Obrigatório, permitido, proibido

Creio que, nos dias que correm, se poderá acrescentar que, em regra, nos regimes democráticos, tudo o que não é proibido é permitido. Já em regimes autoritários, dir-se-á que tudo o que não é permitido é proibido, sendo que, em casos extremos de totalitarismo, tudo o que não é proibido é mesmo obrigatório. 

Há uma notável síntese, atribuída a Winston Churchill, por ocasião da II Grande Guerra, que aqui transcrevo: «Na Inglaterra, tudo é permitido, excepto o que é proibido. Na Alemanha, tudo é proibido, excepto o que é permitido. Em França, tudo é permitido, mesmo o que é proibido. Na União Soviética, tudo é proibido, mesmo o que é permitido». 

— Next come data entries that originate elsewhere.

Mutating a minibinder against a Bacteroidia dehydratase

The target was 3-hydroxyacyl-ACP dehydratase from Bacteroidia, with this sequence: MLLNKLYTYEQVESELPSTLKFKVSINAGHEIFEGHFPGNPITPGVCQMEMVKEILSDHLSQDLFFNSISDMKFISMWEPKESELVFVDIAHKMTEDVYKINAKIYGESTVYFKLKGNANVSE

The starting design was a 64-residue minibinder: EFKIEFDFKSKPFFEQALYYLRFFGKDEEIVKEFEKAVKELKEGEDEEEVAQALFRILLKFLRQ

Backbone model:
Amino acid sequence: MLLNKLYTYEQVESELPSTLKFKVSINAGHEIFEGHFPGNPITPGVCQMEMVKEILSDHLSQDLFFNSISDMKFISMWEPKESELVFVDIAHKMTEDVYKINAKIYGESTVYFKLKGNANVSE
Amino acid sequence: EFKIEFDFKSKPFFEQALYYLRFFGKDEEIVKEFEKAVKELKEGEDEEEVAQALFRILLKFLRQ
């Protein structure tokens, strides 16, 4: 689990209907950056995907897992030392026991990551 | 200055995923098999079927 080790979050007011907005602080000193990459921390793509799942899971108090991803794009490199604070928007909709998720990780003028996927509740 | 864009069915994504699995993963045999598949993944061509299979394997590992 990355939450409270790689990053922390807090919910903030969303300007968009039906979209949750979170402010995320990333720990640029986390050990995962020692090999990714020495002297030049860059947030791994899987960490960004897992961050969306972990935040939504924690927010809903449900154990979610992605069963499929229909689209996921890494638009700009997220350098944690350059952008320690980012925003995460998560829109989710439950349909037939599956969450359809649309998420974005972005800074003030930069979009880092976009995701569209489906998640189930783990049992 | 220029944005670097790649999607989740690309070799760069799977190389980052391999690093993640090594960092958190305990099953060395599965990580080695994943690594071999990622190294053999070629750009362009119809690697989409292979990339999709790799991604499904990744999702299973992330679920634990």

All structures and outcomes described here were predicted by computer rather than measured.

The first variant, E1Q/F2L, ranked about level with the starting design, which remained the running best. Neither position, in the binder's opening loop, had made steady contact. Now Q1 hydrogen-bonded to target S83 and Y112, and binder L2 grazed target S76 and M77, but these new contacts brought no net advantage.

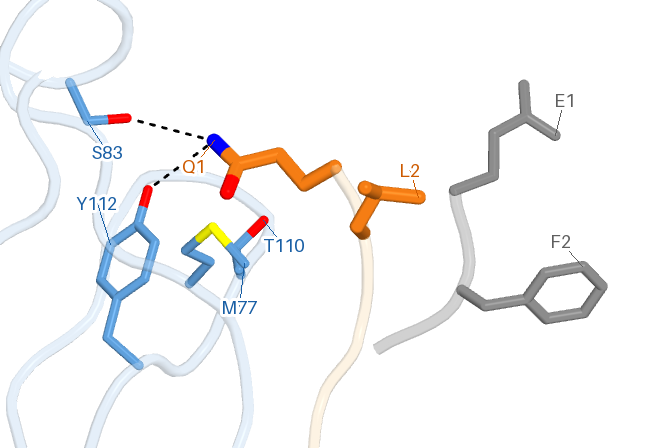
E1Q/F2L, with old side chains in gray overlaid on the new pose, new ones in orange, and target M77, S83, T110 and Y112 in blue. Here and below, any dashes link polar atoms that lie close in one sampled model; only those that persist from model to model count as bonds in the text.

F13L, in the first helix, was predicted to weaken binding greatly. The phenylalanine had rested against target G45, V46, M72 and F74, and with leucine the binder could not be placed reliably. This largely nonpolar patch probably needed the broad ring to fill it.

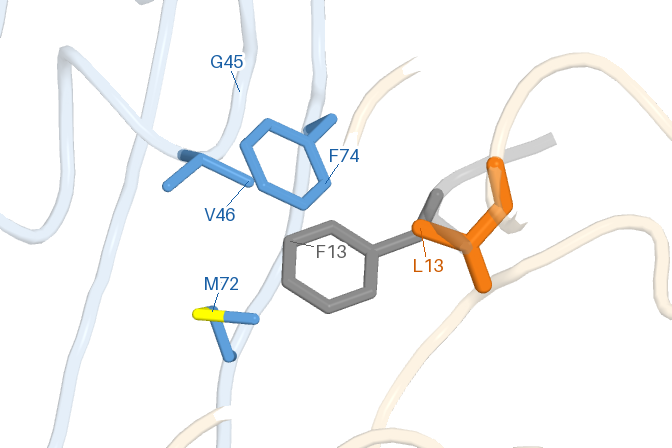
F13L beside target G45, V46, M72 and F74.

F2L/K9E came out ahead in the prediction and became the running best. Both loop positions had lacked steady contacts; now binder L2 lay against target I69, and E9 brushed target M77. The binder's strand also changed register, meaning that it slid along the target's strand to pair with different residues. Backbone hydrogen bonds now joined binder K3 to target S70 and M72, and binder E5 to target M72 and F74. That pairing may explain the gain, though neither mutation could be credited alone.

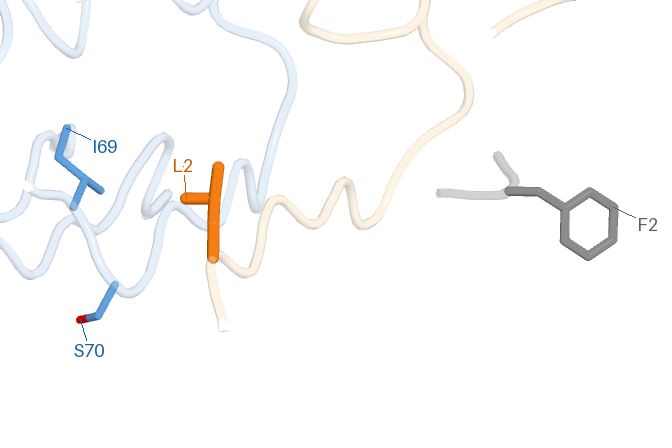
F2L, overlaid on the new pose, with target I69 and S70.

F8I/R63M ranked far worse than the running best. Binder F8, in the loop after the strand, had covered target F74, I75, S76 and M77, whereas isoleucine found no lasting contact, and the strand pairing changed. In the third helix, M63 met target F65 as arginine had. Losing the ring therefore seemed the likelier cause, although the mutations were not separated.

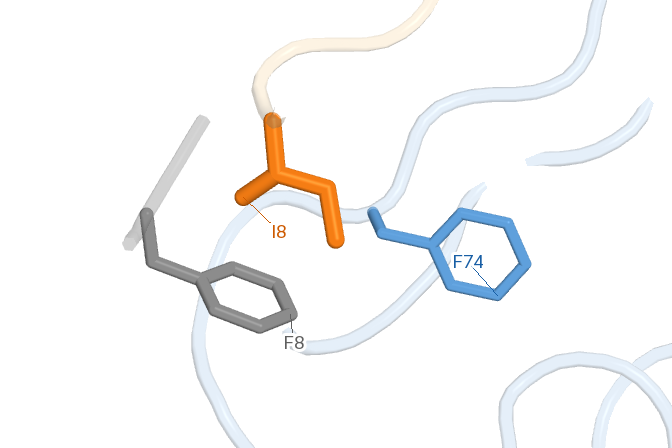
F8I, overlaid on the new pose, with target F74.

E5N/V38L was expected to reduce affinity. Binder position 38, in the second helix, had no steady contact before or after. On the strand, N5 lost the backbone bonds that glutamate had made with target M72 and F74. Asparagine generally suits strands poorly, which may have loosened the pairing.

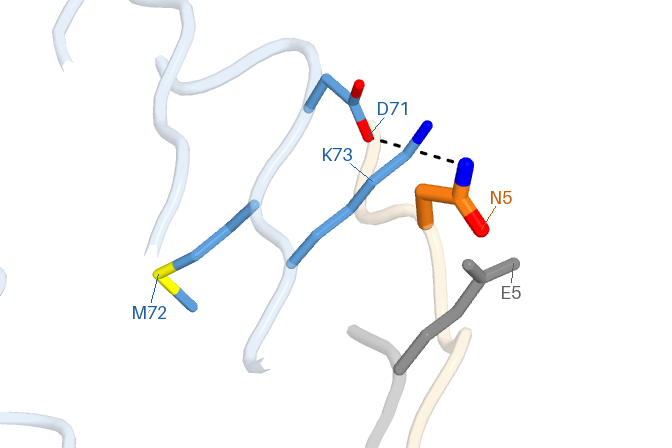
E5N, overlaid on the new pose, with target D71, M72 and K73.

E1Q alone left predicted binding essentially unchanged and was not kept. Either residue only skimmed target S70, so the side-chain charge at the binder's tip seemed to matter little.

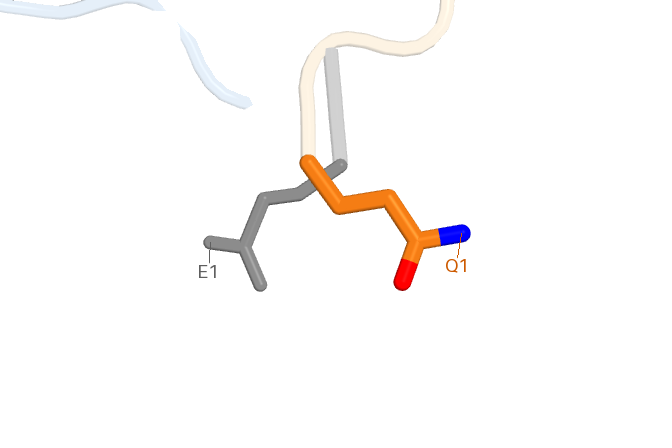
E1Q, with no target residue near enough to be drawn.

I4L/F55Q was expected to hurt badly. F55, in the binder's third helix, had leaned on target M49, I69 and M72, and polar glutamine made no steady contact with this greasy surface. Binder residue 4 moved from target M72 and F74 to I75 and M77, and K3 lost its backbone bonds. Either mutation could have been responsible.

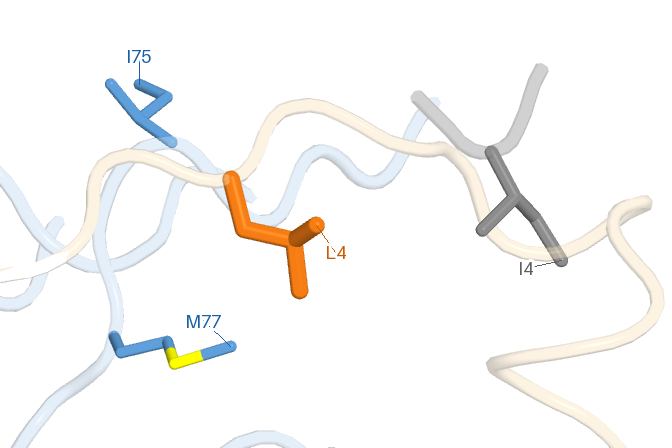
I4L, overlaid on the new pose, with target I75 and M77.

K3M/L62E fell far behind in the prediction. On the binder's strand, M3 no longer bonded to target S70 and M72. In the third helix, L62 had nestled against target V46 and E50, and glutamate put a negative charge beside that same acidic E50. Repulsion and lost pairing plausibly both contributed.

Creio que, nos dias que correm, se poderá acrescentar que, em regra, nos regimes democráticos, tudo o que não é proibido é permitido. Já em regimes autoritários, dir-se-á que tudo o que não é permitido é proibido, sendo que, em casos extremos de totalitarismo, tudo o que não é proibido é mesmo obrigatório. 

Neste enquadramento simplista ou até caricatural, como definir Portugal? Pela minha parte, tenderia a escolher, do ponto de vista sociológico, a parte da síntese do estadista britânico de que (quase) tudo é permitido, mesmo o que é proibido. Com uma diferença, aliás muito latina: o de não se saber, com precisão, o que se entende por permitido ou proibido, como, prodigamente, podemos constatar no nosso quotidiano comum. Ou seja, falando da fronteira (legal) entre obrigação, permissão e proibição, nem sempre ela é ‘definível’ e tende a ser objecto de discussão, de crescente relativismo, de adequação particularista, ou mesmo de discricionariedade estatal. A isto acresce que, no plano ético da legitimidade – que nem sempre coincide com o plano jurídico – há três graus – o exigido, o permitido e o interdito – tornando o quadro geral ainda mais cheio de buracos e sobreposições.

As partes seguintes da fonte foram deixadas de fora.